Most of us want to forget our old school photos. The bickering over who's the tallest, the shortest, having to stand so close to classmates that aren’t really mates - and then having to smile.
Somehow, years later, we manage to laugh at those photos. My kindergarten pigtails are now hilarious, despite the tears back then from being teased.
But one school photo day now breaks my heart – Year 5 of 1993.
I went to a public school in western Sydney and at the time the school had just allowed girls to wear shorts. We were allowed to wear them to school, but for excursions and “formal” occasions like class photos, the uniform dress was required.
So for many parents it meant forking out for a dress that your daughter would wear a handful of times during the year. Shorts were just so much more practical. You could run around at lunch time, provided you had your daggy legionnaires hat on (“no hat, no play”), without worrying about flashing your undies.
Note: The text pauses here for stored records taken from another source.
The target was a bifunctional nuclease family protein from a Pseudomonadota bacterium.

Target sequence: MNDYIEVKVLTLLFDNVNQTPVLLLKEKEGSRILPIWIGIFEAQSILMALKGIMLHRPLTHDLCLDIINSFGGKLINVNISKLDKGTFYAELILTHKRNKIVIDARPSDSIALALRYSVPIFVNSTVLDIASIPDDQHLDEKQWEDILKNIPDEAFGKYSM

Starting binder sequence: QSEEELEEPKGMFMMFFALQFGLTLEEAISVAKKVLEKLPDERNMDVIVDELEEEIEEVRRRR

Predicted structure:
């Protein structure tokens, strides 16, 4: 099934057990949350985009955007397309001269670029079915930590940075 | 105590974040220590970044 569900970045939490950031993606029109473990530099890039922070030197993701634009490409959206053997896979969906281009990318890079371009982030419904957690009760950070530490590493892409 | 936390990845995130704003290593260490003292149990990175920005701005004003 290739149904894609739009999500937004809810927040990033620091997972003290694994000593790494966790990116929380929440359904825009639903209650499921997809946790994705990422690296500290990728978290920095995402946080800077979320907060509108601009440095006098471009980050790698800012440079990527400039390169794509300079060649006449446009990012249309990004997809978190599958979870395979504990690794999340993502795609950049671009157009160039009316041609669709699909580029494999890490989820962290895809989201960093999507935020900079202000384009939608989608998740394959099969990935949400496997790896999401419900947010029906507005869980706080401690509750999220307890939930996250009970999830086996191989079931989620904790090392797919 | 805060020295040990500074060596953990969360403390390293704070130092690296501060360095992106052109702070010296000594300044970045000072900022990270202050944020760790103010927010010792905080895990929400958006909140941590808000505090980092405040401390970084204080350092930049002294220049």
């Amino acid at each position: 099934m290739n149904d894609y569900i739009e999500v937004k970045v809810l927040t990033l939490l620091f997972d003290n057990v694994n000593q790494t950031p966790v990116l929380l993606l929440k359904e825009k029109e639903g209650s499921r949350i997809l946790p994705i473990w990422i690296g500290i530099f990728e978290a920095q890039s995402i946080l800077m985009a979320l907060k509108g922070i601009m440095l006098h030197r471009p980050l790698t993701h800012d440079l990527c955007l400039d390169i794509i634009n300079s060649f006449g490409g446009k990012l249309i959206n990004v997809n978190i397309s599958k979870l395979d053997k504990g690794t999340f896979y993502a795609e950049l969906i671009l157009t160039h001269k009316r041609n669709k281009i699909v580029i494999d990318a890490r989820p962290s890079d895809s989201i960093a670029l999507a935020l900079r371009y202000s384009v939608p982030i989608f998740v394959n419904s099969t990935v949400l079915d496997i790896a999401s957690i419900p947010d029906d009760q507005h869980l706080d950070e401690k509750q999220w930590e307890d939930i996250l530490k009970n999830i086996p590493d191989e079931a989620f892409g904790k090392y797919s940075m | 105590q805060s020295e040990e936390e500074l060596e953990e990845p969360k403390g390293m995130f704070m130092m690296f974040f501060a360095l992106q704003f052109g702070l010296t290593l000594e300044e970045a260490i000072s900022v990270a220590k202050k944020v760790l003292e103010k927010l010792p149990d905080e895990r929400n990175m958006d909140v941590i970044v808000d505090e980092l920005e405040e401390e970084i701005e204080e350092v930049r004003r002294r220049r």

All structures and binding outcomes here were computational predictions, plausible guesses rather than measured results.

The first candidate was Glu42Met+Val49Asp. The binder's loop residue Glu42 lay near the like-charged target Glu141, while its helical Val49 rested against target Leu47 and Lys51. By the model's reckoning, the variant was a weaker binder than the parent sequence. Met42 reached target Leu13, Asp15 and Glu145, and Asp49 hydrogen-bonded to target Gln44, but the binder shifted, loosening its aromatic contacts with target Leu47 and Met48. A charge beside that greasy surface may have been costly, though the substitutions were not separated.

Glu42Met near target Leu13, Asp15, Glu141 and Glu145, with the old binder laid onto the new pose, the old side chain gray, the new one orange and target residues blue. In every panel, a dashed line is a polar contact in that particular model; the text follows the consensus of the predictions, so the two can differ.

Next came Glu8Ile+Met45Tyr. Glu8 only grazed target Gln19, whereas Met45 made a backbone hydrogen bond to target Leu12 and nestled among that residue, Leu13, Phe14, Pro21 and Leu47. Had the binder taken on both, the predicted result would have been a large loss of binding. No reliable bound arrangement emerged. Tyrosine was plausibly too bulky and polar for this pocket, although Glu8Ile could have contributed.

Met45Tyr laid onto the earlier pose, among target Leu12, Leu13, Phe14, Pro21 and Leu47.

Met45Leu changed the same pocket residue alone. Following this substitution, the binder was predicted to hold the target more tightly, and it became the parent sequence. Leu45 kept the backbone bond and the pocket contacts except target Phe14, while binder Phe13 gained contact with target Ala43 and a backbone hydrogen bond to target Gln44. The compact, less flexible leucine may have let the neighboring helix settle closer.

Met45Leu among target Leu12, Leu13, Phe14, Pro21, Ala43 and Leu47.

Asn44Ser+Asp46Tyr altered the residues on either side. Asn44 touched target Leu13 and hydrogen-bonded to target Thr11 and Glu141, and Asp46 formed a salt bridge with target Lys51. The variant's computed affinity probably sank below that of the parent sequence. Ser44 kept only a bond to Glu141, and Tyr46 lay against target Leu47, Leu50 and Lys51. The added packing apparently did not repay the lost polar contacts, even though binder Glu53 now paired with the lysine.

When it came to class photo day 1993, I was pretty excited to don a dress. It felt a little bit fancy, at least for 10-year-old girl on the one day of the year I was allowed to wear my long hair out (bless my mum for being so vigilant about lice).
But one girl in my class was not excited at all about having to wear a dress – she was terrified. I could see it on her face. She was the tallest in our class – boy or girl – she had a short haircut – shorter than some of the boys’ in our class – and she stood out for her interest in subjects that most of the other girls thought were “weird” – she was a smart girl, I remember that. Once, during an incursion from a group of travelling science presenters, one of the presenters mistook her for a boy. I can still hear the sniggering from the crowd.
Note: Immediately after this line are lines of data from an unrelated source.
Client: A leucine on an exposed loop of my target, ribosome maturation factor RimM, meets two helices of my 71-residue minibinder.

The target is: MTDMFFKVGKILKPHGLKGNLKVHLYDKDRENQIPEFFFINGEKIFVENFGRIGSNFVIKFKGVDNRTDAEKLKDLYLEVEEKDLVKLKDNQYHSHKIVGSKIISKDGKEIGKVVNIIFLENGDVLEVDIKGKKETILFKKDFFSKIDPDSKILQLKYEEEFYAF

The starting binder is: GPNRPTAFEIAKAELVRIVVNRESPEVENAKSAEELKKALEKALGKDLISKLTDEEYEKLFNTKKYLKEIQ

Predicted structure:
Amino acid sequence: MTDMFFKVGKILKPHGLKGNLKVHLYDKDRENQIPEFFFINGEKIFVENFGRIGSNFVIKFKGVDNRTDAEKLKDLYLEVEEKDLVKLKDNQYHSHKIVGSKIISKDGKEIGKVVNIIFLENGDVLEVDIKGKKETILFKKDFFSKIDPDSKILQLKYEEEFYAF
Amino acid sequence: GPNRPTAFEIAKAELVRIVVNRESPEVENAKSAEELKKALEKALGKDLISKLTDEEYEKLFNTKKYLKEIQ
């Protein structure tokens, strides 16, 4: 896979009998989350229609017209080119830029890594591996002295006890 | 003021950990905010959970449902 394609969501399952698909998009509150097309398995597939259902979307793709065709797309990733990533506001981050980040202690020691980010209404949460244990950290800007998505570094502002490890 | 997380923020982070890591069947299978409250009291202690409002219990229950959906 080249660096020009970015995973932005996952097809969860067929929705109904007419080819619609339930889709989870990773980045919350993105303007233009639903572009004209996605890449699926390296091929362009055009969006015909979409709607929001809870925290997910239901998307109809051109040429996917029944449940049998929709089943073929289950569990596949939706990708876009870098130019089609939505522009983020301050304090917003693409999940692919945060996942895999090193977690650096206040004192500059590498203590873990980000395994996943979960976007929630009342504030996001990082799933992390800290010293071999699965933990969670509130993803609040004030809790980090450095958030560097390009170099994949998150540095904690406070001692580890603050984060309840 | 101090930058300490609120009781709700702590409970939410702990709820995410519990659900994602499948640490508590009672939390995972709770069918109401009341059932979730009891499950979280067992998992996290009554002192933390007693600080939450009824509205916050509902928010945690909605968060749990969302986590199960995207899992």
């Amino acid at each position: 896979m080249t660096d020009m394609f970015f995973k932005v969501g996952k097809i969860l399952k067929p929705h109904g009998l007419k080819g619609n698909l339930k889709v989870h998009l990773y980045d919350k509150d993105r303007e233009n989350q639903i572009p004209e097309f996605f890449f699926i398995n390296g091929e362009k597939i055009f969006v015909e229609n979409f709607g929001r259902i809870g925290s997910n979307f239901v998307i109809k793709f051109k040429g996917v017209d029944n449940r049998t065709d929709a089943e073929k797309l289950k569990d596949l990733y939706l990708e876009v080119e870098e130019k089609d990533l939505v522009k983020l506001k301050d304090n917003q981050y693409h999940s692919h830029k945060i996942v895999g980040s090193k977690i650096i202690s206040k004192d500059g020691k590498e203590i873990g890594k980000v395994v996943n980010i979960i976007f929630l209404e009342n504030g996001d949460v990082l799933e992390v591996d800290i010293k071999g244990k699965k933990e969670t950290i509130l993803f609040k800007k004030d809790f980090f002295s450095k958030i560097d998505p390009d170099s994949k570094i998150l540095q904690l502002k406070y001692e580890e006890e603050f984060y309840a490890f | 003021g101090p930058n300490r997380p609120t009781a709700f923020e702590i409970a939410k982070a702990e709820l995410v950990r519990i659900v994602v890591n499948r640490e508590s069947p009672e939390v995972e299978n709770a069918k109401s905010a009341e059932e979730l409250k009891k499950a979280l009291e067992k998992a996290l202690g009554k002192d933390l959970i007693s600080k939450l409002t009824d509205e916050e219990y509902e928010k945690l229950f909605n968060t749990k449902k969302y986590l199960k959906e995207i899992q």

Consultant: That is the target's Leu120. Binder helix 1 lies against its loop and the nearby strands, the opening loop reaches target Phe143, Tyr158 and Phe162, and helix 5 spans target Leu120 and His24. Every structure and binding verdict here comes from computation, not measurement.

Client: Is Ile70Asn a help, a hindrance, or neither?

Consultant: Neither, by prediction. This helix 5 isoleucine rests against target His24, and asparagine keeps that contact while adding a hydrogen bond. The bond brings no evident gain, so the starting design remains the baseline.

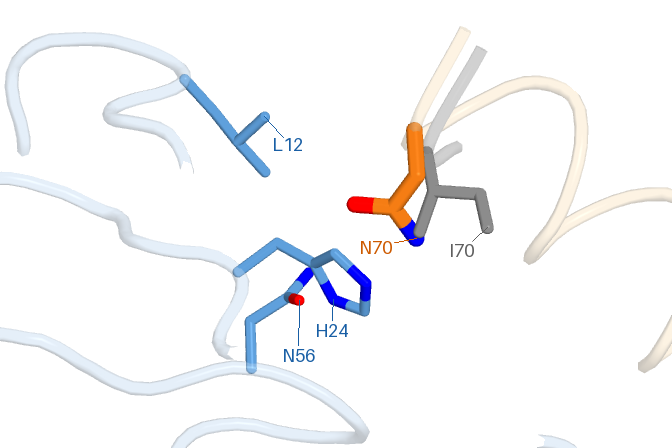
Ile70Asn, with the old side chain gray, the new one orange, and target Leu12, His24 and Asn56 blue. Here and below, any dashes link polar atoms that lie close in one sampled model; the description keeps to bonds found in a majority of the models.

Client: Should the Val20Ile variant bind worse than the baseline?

On class photo day, she followed the rules and turned up in the uniform dress. But come lunchtime, I saw her go into the toilet block and come out dressed in shorts and a polo shirt. I couldn’t understand why anyone would go to so much effort – “Just wear the dress,” I thought, “it’s only one day, and we’re all wearing one.”
Related reading
Comment: The diversity within gender diversity
I just didn’t get it. Now, 23 years later, my heart goes out to her. To be that uncomfortable having to wear a dress that you would bring a spare pair of clothes to change into as soon as you were allowed must have been agonising. She came to mind when I was watching the ABC’s ‘Q&A Special: Between a Frock and a Hard Place’. As the panel discussed some of the issues facing transgender people, I remembered my Year 5 classmate and finally understood why she may have felt so uncomfortable in that dress.
So when the 2016 students at Newtown High School of the Performing Arts won the right to wear girls or boys uniforms, regardless of their gender, I really got it. It might seem like a “whacky” idea to some looking on from the outside, but for a child who feels so incredibly uncomfortable being forced to wear a dress or shorts, this one rule change, this act of acceptance, could have a huge impact on their life.
After all, isn’t the whole point of school to learn? And what better way to learn about the world than to share each other’s life experiences.